Ultrasound for Deep Tissue Penetration

We are developing tools for wireless, deep tissue actuation of cells, delivery of therapeutics to the brain and new ways to achieve transcranial neuromodulation and are studying the underlying biophysical mechanisms that underlie ultrasound-cell interactions.

The acoustic hologram can be used to shape and form pressure images by passing an ultrasound wave through a printed hologram (Melde et al. Nature 2016). We have since shown that the pressure images can be used to assemble cells into complex patterns inside a cell medium (Ma et al. Adv. Mat. 2020). Most recently also in 3D, where we managed to realize the first fully connected three-dimensional pressure patterns (Melde et al. Science Adv. 2023).

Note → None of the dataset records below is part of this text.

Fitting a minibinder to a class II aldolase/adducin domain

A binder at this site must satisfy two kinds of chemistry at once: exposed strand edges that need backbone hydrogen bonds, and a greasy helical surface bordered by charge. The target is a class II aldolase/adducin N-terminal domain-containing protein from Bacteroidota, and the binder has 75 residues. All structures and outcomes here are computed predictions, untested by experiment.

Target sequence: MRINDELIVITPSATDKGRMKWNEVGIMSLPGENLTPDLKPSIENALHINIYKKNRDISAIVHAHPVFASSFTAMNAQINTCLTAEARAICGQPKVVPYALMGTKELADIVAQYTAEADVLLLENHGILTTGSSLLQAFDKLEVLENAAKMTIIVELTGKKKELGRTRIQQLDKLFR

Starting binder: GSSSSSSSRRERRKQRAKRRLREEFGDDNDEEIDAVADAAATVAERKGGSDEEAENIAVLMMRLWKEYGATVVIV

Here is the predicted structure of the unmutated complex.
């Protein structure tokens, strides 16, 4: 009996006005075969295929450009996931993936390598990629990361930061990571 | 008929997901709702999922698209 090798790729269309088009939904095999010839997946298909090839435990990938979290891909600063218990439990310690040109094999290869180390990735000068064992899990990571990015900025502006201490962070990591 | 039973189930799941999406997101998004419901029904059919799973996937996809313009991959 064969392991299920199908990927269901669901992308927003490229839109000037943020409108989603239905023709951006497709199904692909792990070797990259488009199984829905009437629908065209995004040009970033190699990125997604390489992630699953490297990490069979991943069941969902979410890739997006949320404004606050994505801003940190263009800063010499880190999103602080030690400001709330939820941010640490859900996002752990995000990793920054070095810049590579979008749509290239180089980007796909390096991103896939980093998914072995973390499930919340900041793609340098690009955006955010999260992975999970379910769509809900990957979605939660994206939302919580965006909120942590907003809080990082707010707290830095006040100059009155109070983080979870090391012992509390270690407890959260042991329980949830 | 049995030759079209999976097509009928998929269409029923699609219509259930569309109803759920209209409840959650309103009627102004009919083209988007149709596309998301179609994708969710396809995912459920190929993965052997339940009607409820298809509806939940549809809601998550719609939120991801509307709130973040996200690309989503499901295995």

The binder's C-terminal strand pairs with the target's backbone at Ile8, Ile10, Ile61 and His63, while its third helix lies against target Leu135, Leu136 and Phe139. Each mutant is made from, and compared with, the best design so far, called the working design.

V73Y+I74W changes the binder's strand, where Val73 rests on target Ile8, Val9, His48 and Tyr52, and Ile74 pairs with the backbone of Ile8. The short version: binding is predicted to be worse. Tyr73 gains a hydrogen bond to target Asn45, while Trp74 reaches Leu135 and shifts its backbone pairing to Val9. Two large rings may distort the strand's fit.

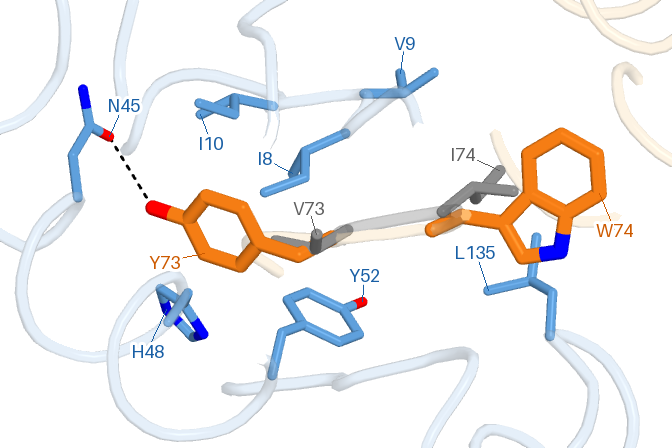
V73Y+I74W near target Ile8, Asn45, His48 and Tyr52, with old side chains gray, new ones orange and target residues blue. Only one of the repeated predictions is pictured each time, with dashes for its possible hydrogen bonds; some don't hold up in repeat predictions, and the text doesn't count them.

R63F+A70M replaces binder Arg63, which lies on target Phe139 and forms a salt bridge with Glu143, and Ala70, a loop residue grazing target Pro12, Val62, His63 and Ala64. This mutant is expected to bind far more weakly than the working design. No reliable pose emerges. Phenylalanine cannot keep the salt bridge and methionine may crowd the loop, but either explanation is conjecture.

Our research is now addressing the fundamental question how ultrasound interacts with and influences neurons and more generally cells. While there are many hypotheses, it is thus far an unsolved question how sound waves interact with cells. To this end we have developed setups where we can control all relevant ultrasound parameters in vitro as well as in vitro. In two exciting in vivo projects we have developed setups to shape ultrasound for transcranial ultrasound applications to wirelessly induce a thermoresponse in mice (collaboration with lab of Jan Siemens) and to study and realize sonogentics in mice (within the newly founded Max Planck-Yonsei IBS Center for Nanomedicine Deep Tissue Control).

“All-optically controlled phased-array for ultrasonics”, R Goyal, O Demeulenaere, M Fournelle, AG Athanassiadis, P Fischer, Nature Comm. (2025).

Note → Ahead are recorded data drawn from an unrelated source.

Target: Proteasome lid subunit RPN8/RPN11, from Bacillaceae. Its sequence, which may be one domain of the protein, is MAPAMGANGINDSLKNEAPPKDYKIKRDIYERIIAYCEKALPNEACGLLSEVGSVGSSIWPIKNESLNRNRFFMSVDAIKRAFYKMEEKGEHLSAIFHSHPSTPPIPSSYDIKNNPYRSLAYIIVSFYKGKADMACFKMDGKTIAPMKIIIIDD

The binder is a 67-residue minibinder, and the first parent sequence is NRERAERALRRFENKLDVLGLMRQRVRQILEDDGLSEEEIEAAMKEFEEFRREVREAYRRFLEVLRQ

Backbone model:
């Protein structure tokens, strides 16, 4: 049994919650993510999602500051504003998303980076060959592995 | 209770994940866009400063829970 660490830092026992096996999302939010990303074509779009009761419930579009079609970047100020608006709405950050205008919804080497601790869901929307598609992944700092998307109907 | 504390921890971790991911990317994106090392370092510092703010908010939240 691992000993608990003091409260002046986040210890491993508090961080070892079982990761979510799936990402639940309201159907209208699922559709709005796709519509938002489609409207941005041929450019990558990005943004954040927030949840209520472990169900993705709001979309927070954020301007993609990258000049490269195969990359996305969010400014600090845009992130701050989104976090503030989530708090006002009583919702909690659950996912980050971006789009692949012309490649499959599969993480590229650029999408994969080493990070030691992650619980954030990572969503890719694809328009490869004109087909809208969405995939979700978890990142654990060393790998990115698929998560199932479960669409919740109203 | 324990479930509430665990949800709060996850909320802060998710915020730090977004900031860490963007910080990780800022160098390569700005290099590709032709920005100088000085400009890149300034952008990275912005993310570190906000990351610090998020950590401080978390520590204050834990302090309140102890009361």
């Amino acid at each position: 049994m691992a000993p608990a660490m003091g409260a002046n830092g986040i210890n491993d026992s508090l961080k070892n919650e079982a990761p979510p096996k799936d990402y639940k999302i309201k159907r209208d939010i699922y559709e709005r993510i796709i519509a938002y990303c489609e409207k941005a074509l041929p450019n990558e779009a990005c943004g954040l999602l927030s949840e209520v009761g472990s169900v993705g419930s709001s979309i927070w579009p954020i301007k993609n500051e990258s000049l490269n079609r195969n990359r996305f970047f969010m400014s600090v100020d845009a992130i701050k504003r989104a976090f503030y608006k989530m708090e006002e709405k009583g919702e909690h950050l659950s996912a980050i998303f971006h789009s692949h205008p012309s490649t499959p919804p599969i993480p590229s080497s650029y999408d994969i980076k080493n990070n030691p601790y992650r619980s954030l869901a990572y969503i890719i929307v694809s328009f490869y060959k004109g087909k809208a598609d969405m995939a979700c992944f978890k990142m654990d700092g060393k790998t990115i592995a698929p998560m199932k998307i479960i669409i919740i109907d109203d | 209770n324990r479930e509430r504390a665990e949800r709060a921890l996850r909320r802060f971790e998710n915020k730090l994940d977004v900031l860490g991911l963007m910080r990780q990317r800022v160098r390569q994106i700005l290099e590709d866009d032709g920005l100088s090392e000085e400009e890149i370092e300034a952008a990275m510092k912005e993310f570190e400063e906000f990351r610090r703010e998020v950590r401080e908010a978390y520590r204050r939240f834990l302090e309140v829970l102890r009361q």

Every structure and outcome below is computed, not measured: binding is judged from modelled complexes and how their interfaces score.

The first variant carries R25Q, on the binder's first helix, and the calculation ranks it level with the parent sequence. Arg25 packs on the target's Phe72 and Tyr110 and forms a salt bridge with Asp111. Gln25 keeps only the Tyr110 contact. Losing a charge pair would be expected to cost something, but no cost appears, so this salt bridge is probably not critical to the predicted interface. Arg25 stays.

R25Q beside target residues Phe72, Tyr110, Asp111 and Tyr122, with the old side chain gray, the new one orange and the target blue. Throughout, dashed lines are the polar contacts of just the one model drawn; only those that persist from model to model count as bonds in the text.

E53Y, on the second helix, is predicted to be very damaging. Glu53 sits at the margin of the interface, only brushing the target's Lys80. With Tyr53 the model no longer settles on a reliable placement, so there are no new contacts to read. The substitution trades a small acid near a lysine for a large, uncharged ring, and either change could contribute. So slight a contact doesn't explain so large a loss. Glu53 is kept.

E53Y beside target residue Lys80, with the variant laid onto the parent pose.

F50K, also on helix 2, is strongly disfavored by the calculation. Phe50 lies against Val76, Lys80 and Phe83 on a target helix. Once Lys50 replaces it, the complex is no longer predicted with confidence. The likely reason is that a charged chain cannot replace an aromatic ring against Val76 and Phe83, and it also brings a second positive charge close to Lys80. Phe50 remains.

“Ultrasound-assisted tissue engineering”, K Melde, AG Athanassiadis, D Missirlis, M Shi, S Seneca, P Fischer, Nature Reviews Bioengineering 2 (6), 486-500 (2024).

“Compact holographic sound fields enable rapid one-step assembly of matter in 3D", K. Melde, H. Kremer, M. Shi, S. Seneca, C. Frey, I. Platzman, C. Degel, D. Schmitt, B. Schölkopf, P. Fischer, Science Advances 9, eadf6182, (2023).

“Antibubbles Enable Tunable Payload Release with Low-Intensity Ultrasound”, N Moreno-Gomez, AG Athanassiadis, A Poortinga, P Fischer, Adv. Mat. 35 (48), 2305296, (2023).

“Acoustic Holographic Cell Patterning in a Biocompatible Hydrogel”, Z. Ma, A. Holle, K. Melde, T. Qiu, K. Pöppel, V. Kadiri, P. Fischer, Adv. Mat. 32, 1904181 (2020).

“Spatial ultrasound modulation by digitally controlling microbubble arrays”, Z Ma, K Melde, AG Athanassiadis, M Schau, H Richter, T Qiu, P Fischer, Nature Comm. 11, 4537 (2020).

"Holograms for acoustics", K. Melde, A.G. Mark, T. Qiu, P. Fischer, Nature 537, 518–522, (2016).